Shrimp Pad Thai Recipe (Homemade)
If you can’t find any tamarind juice, then you can replace it by a tablespoon of molasses and 2 teaspoons of lemon or lime juice.
Love Thai food? Then also check out my creamy chicken panang curry!
For The Pad Thai Marinade
- 1 tbsp vegetable oil
- 1 small onion chopped
- 2 large garlic cloves chopped
- 2 tbsp fish sauce
- 2,5 oz palm sugar (70 g), or brown sugar
- 1 tbsp hot chili sauce
- 2 tbsp tamarind juice
- 2 tsp oyster sauce
- Pour the vegetable oil in a small saucepan and add the chopped onion and garlic. Place this over medium-high heat.
- Cook the garlic and onion for 3 to 4 minutes until the onion starts to soften. Then add the palm sugar (or brown sugar), the fish sauce, the tamarind juice, the oyster sauce and the hot chili sauce. Pour in the half a cup of water.
- Stir and bring the sauce to a good boil. Let it reduce by half until you get a fairly runny and sugary thick and sticky mixture. This is your pad thai sauce. Take the sauce off the heat and put it aside until needed later.
Shrimp Pad Thai Noodles
- 12 cooked shrimp
- 7,5 oz rice noodles (200 g), dry
- 3,5 oz bean sprouts (100 g)
- 1 large egg
- 4 fresh spring onions chopped
- a handful fresh cilantro chopped
- a handful salted peanuts crushed
- ½ cup water (120 ml)
- 1 fresh lime
- 1 tbsp vegetable oil
Soak the dry rice noodles. See the specific package instructions.
Pour the the vegetable oil in a large non-stick pan and place it over medium heat until hot. Then add the egg.

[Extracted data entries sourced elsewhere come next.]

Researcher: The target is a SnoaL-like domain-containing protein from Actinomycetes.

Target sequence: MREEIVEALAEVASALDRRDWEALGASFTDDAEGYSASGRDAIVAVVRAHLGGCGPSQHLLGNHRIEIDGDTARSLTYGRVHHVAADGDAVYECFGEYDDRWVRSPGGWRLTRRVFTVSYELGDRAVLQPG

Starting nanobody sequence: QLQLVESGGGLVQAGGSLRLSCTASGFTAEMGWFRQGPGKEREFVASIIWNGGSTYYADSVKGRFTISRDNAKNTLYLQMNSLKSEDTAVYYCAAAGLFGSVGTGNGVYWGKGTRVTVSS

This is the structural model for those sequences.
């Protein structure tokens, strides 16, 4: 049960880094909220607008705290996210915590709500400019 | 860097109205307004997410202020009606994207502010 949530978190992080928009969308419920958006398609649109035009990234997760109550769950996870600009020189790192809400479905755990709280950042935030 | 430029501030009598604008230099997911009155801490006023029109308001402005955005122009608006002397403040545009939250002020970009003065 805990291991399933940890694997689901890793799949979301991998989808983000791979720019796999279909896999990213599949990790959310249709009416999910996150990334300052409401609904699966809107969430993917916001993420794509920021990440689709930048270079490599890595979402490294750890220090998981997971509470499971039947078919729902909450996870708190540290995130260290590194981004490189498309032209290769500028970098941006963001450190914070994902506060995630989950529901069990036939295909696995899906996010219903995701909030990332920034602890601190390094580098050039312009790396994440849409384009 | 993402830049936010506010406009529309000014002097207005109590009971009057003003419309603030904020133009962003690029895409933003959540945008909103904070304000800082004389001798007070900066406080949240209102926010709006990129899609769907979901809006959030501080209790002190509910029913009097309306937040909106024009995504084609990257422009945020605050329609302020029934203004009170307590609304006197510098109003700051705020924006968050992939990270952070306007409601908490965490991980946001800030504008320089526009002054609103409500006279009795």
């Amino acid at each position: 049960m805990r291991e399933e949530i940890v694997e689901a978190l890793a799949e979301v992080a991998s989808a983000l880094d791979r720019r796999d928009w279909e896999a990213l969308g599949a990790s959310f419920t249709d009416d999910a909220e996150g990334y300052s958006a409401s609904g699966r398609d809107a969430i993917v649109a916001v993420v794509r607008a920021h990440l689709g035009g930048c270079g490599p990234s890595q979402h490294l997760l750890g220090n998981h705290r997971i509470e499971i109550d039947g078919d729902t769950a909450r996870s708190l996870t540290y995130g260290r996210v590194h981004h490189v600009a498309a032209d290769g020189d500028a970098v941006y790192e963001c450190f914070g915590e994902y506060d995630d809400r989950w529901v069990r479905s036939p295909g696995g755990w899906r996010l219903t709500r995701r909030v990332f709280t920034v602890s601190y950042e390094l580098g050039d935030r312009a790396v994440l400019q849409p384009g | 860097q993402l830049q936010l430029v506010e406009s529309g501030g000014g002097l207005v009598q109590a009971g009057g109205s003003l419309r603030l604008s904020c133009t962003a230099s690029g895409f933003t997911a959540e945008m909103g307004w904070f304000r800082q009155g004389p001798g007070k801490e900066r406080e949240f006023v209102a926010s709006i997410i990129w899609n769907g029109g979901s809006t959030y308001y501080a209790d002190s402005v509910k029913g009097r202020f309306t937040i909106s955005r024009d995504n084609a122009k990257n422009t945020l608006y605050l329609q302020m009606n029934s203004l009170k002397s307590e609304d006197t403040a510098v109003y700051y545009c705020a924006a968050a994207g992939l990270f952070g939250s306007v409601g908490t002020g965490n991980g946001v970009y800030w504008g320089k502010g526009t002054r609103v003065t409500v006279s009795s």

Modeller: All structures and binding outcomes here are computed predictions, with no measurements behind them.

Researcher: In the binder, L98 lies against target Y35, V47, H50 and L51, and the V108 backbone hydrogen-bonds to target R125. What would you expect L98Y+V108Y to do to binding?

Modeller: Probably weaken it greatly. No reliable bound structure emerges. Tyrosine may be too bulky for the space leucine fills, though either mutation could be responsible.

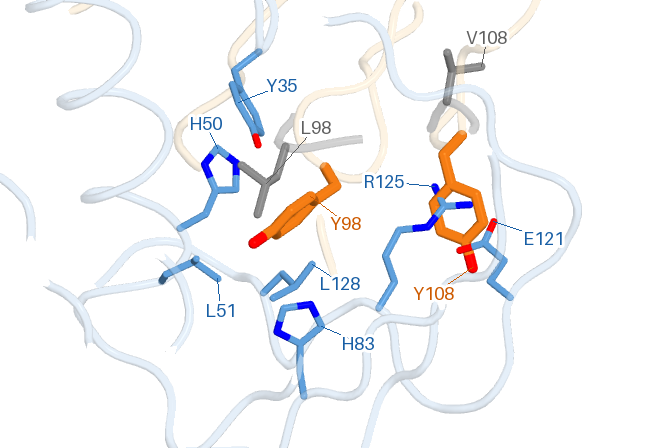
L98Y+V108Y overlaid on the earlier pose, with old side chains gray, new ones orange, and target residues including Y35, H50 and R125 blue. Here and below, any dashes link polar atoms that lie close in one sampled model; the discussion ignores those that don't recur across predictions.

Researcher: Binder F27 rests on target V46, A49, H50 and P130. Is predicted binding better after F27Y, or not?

- Scramble the egg quickly and take the pan off the heat for now. Drain the soaked rice noodles and add them to the scrambled egg.
- Stir a little. Then pour in the freshly made pad thai sauce and add 3 tablespoons of water.
- Stir the noodles. Cover the pan and put it back over medium heat. Cook for 4 minutes until the noodles are tender. Stir regularly. Then add the cooked prawns and the chopped spring onions.
- Stir the noodles again. Cook for another 4 minutes. Add extra water if the noodles are too dry. Then stir in the freshly chopped cilantro and the bean sprouts.
- Stir the pad thai well to combine. Check the seasoning and add extra fish sauce or hot chili sauce to taste if necessary. Then divide the pad thai noodles and shrimp over warm and deep plates. Sprinkle with the crushed salted peanuts and serve with a wedge of lime on the side. Serve hot.